Task brief: Scan the records for the word "MPDDLDSDMKQFKRAPAVEKKIKDINPEEDIRVRIIGSVIDKGAGSLLVDDGSGSGEIIVEDPDEFEVGDPVIVLARVLPLEDDYELRAEIIKKAKSFDINLYRLATERKDKET". Return each line where it is found.

*** Opening Data for review ***

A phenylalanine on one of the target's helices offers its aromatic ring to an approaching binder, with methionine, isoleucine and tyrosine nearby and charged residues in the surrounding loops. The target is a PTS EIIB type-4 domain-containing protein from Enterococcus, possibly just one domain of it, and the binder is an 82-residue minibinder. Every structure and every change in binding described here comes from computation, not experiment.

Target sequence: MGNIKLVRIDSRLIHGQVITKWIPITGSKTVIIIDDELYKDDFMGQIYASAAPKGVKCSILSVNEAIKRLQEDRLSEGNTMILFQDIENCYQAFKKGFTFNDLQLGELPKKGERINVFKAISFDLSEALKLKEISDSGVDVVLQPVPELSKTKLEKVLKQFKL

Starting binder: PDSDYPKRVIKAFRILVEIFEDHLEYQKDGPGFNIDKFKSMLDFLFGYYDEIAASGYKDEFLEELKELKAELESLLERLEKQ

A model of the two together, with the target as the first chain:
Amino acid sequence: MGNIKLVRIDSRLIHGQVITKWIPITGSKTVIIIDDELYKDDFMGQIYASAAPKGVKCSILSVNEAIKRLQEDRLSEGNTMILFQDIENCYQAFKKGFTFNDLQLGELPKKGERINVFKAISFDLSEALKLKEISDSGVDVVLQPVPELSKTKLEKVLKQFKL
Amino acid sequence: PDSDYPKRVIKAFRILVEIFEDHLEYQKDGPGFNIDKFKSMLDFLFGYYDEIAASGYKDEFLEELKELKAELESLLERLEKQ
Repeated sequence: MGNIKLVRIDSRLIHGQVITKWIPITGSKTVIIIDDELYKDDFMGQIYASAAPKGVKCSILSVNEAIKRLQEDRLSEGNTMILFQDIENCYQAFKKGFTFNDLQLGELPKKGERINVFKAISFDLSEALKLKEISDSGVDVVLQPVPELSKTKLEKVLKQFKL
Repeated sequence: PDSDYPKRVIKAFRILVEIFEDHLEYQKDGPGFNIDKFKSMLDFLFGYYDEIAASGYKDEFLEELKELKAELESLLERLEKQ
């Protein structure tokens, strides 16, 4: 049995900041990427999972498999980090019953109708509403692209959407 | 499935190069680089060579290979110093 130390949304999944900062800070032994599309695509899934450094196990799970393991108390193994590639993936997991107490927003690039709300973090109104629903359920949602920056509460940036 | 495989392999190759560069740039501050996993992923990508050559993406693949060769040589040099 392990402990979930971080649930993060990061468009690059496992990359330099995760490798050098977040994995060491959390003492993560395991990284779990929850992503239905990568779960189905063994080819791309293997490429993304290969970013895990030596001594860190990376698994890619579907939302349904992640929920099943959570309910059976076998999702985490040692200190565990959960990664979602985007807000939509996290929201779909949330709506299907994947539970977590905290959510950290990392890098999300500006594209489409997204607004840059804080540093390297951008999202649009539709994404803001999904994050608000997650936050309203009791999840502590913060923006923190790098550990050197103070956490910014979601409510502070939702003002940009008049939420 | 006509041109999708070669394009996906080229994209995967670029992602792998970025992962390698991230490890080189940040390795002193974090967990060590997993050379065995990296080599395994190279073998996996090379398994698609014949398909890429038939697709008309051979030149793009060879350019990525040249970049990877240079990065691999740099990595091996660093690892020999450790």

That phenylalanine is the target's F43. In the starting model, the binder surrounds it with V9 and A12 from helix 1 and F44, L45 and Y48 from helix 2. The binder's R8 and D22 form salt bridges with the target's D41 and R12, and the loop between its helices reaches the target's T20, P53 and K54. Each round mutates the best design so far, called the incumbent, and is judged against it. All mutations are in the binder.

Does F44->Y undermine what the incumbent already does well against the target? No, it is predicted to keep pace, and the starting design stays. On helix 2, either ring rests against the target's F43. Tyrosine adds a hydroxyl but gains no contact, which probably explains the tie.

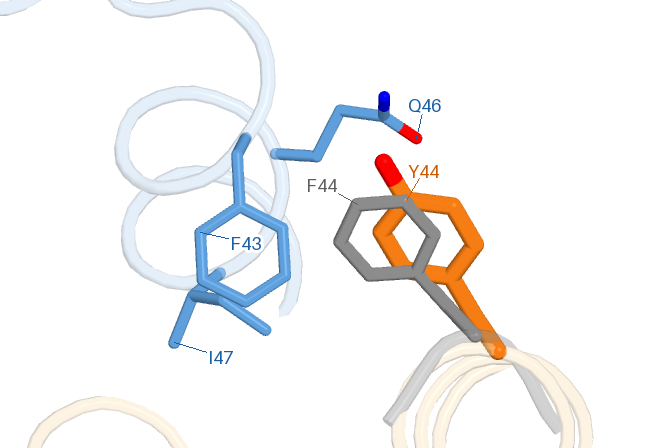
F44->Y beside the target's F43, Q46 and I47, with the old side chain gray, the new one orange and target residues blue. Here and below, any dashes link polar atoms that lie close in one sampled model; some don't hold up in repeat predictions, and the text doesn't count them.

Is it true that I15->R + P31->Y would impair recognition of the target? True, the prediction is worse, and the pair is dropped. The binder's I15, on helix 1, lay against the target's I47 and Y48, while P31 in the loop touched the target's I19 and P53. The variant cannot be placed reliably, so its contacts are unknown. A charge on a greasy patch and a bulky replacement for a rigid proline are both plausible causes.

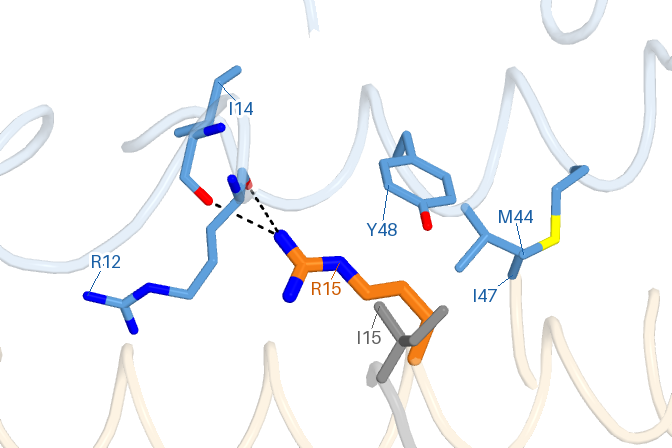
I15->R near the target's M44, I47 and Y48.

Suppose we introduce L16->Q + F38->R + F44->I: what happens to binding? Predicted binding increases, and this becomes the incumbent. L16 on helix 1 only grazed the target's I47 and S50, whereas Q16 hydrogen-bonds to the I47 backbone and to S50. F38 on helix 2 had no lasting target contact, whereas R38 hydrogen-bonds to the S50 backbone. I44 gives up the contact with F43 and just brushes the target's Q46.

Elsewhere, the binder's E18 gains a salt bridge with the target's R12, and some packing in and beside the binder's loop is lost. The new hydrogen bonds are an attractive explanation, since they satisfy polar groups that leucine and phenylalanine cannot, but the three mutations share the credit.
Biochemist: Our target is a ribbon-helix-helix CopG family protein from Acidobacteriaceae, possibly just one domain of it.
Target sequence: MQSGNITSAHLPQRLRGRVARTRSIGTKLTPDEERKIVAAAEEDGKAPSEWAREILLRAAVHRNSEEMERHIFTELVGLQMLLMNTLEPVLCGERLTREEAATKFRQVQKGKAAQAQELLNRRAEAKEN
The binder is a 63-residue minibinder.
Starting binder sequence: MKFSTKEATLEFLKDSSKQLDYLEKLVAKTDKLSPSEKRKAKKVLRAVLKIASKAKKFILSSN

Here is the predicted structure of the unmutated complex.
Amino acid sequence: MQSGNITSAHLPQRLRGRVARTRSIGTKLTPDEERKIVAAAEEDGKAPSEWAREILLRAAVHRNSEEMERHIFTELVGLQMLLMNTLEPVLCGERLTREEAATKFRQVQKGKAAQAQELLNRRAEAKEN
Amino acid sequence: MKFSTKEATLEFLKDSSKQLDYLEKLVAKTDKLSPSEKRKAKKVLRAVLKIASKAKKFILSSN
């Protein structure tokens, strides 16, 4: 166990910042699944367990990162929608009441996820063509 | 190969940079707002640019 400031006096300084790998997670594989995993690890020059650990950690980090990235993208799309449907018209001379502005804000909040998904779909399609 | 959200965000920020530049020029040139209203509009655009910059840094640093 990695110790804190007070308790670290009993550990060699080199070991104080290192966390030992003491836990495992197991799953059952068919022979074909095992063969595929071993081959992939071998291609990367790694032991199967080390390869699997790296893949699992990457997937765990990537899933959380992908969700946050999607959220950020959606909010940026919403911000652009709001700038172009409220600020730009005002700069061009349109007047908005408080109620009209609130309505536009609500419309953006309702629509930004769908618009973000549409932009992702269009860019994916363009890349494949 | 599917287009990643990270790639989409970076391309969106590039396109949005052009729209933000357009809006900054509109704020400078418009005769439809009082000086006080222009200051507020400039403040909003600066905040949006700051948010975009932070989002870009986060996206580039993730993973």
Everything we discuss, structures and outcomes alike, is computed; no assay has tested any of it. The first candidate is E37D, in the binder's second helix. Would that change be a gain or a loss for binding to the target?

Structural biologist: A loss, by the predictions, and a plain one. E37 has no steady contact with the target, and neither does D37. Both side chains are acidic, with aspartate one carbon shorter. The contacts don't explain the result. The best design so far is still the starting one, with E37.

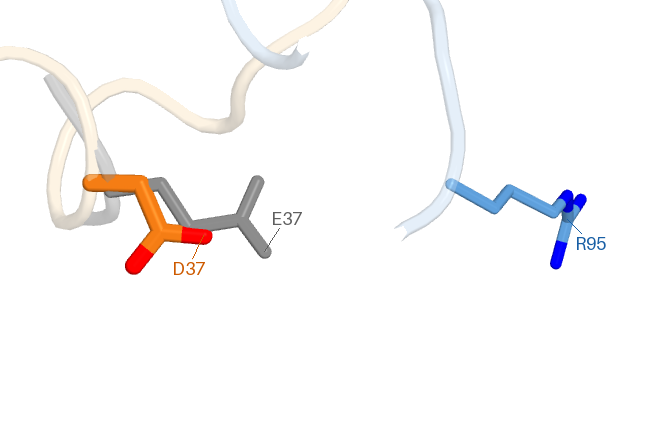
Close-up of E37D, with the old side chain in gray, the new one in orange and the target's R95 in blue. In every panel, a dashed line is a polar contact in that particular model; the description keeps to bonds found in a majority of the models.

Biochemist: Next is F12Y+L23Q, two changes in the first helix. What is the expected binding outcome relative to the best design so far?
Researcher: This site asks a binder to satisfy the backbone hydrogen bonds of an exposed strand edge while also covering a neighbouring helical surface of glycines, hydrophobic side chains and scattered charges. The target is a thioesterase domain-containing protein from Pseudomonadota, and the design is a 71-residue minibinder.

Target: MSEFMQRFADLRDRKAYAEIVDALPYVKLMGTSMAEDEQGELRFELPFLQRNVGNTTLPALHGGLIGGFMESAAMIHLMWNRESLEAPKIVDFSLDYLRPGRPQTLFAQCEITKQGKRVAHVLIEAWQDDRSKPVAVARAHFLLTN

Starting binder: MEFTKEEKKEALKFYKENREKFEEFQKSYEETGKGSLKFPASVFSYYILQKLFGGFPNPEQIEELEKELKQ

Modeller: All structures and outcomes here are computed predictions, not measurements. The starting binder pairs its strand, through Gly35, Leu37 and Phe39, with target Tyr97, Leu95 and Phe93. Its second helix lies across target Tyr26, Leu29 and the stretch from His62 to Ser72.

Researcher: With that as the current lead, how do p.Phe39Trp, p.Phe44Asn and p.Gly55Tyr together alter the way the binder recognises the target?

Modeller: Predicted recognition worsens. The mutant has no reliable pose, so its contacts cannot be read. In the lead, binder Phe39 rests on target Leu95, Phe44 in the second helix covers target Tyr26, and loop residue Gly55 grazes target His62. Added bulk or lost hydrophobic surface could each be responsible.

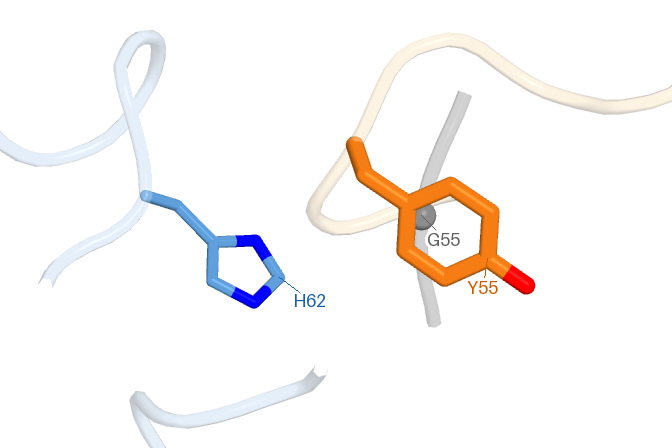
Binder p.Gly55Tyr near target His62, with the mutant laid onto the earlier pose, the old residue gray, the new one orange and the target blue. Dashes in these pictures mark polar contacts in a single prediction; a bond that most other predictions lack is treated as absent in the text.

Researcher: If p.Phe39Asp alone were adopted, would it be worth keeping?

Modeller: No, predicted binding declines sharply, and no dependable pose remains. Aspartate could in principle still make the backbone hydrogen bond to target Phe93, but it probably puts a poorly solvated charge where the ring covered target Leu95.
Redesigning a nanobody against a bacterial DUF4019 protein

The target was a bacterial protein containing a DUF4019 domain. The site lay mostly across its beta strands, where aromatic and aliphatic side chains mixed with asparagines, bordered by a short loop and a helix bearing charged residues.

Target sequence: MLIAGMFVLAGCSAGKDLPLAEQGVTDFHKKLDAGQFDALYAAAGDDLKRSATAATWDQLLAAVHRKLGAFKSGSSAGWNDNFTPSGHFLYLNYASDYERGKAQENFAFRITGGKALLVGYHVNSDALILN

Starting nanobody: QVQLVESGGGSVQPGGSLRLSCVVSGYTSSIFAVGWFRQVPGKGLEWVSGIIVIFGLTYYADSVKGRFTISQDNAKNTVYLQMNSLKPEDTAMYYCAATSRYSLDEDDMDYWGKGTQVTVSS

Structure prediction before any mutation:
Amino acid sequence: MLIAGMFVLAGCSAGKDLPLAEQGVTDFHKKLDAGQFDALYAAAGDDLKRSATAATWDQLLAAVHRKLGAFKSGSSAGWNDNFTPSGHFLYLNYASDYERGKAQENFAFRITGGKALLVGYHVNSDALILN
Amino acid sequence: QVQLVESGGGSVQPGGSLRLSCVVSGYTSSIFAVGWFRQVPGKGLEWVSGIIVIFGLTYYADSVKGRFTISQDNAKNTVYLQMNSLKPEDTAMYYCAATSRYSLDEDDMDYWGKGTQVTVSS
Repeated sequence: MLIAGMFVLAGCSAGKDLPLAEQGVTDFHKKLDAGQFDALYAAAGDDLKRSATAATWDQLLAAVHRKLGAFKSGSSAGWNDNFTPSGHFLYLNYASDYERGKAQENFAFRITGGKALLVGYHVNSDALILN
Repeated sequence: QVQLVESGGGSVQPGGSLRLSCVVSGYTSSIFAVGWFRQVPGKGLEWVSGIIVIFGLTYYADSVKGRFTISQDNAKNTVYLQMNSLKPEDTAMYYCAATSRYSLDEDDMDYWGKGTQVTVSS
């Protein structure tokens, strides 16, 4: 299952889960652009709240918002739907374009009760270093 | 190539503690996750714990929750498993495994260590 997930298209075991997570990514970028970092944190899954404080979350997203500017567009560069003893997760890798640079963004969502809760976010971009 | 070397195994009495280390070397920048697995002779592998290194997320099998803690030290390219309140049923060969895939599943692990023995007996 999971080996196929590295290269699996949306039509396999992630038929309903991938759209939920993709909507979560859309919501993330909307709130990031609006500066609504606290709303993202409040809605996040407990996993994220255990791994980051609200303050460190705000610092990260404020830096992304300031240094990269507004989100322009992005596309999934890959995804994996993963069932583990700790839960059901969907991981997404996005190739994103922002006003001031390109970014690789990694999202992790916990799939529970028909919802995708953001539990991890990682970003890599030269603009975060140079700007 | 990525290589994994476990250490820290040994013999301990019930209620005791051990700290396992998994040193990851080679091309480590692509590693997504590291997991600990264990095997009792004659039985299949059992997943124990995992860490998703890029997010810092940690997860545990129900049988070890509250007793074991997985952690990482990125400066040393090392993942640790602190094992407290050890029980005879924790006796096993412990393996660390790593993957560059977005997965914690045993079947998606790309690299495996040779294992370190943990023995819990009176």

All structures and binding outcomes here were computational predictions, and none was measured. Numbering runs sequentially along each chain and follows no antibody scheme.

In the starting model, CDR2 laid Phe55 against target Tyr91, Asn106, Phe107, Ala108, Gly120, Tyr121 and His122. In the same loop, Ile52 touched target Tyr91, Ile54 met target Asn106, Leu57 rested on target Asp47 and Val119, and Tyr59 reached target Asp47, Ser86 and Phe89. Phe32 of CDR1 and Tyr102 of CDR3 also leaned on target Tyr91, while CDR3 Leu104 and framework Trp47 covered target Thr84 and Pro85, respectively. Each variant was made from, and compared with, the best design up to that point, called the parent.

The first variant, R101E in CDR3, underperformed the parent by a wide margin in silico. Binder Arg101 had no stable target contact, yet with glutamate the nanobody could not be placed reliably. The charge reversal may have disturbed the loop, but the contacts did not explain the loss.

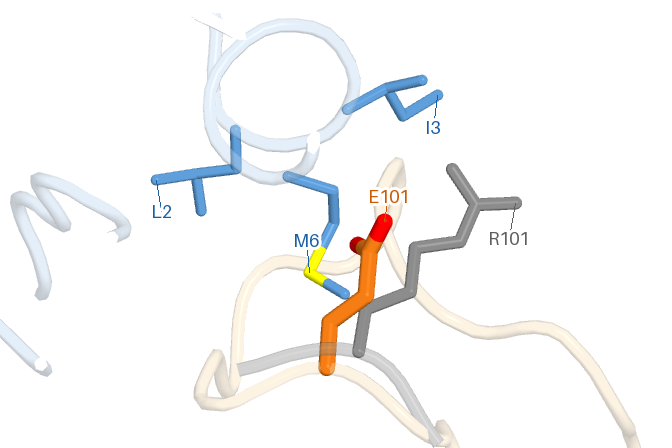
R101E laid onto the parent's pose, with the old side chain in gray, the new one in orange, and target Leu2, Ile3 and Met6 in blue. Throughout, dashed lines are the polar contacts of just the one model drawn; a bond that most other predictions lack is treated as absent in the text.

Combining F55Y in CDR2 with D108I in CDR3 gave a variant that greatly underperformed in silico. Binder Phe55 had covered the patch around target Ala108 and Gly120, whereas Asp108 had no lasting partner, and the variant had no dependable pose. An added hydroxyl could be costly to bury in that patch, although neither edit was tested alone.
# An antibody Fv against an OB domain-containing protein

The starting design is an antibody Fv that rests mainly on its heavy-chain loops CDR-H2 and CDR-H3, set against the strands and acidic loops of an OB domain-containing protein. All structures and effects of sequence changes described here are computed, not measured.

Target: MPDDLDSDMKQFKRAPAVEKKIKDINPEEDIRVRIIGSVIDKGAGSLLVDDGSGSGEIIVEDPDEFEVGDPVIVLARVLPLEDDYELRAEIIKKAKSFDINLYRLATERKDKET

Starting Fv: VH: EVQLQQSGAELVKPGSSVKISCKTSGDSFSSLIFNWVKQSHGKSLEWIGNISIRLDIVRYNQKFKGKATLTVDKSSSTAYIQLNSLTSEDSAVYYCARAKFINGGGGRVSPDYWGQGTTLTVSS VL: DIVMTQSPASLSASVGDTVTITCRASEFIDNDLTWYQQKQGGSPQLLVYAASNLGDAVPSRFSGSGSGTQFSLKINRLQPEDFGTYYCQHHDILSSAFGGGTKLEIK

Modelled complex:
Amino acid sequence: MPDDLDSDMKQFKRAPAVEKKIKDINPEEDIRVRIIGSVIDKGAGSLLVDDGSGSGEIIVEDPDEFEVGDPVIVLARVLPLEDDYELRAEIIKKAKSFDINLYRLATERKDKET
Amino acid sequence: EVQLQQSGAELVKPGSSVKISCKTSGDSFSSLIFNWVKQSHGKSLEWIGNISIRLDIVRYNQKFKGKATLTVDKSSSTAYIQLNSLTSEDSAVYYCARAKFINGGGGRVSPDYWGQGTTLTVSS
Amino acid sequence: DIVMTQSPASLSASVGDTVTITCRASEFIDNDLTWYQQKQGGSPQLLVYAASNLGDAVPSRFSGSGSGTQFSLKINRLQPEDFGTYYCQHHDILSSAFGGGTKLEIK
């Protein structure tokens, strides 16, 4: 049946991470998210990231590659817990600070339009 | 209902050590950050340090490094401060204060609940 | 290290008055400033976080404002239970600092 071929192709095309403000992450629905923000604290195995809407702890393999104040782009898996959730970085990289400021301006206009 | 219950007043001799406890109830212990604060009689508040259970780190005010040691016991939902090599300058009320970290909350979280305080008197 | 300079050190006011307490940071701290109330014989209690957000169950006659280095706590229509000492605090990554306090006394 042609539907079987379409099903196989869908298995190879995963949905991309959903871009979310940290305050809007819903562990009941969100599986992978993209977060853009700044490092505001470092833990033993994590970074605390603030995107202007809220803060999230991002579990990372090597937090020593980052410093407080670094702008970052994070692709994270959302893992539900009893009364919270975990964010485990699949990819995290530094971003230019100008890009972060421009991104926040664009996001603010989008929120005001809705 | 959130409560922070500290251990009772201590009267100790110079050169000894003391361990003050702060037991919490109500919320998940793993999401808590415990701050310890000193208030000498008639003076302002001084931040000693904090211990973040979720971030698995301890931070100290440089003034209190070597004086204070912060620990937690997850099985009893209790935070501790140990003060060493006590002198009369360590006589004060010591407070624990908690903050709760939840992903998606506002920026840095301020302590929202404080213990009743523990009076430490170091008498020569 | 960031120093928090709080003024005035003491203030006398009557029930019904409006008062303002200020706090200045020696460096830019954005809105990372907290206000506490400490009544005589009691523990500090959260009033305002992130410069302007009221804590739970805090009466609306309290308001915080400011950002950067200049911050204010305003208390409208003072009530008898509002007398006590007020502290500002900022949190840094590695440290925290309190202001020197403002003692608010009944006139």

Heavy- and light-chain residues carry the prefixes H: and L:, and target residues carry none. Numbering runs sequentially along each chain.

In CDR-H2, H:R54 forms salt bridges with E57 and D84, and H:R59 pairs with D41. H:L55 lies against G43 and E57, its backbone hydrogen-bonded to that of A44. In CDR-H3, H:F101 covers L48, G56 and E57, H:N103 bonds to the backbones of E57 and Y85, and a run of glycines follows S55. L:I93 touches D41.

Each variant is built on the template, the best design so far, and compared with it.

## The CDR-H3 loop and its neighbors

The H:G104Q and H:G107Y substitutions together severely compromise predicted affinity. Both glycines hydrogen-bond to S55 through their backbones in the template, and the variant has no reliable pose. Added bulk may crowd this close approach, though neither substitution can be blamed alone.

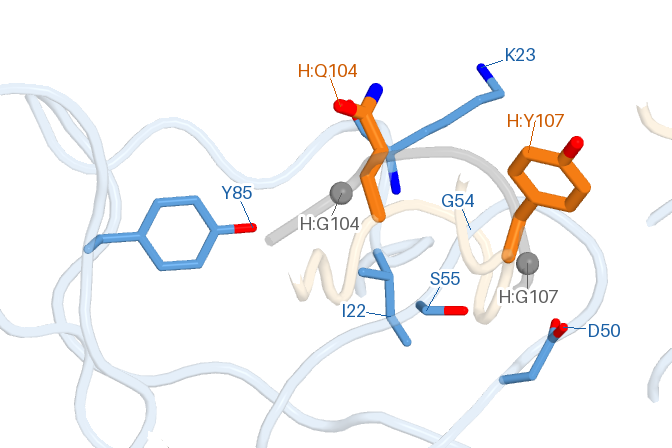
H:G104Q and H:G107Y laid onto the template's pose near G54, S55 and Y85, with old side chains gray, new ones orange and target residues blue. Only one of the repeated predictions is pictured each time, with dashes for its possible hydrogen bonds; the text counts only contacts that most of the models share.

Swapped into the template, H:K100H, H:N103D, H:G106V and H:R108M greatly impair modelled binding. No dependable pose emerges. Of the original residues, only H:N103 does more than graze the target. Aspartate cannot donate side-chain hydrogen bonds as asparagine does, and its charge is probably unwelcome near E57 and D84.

*** Closing Data for review ***

Result of this exercise:
Target: MPDDLDSDMKQFKRAPAVEKKIKDINPEEDIRVRIIGSVIDKGAGSLLVDDGSGSGEIIVEDPDEFEVGDPVIVLARVLPLEDDYELRAEIIKKAKSFDINLYRLATERKDKET
Amino acid sequence: MPDDLDSDMKQFKRAPAVEKKIKDINPEEDIRVRIIGSVIDKGAGSLLVDDGSGSGEIIVEDPDEFEVGDPVIVLARVLPLEDDYELRAEIIKKAKSFDINLYRLATERKDKET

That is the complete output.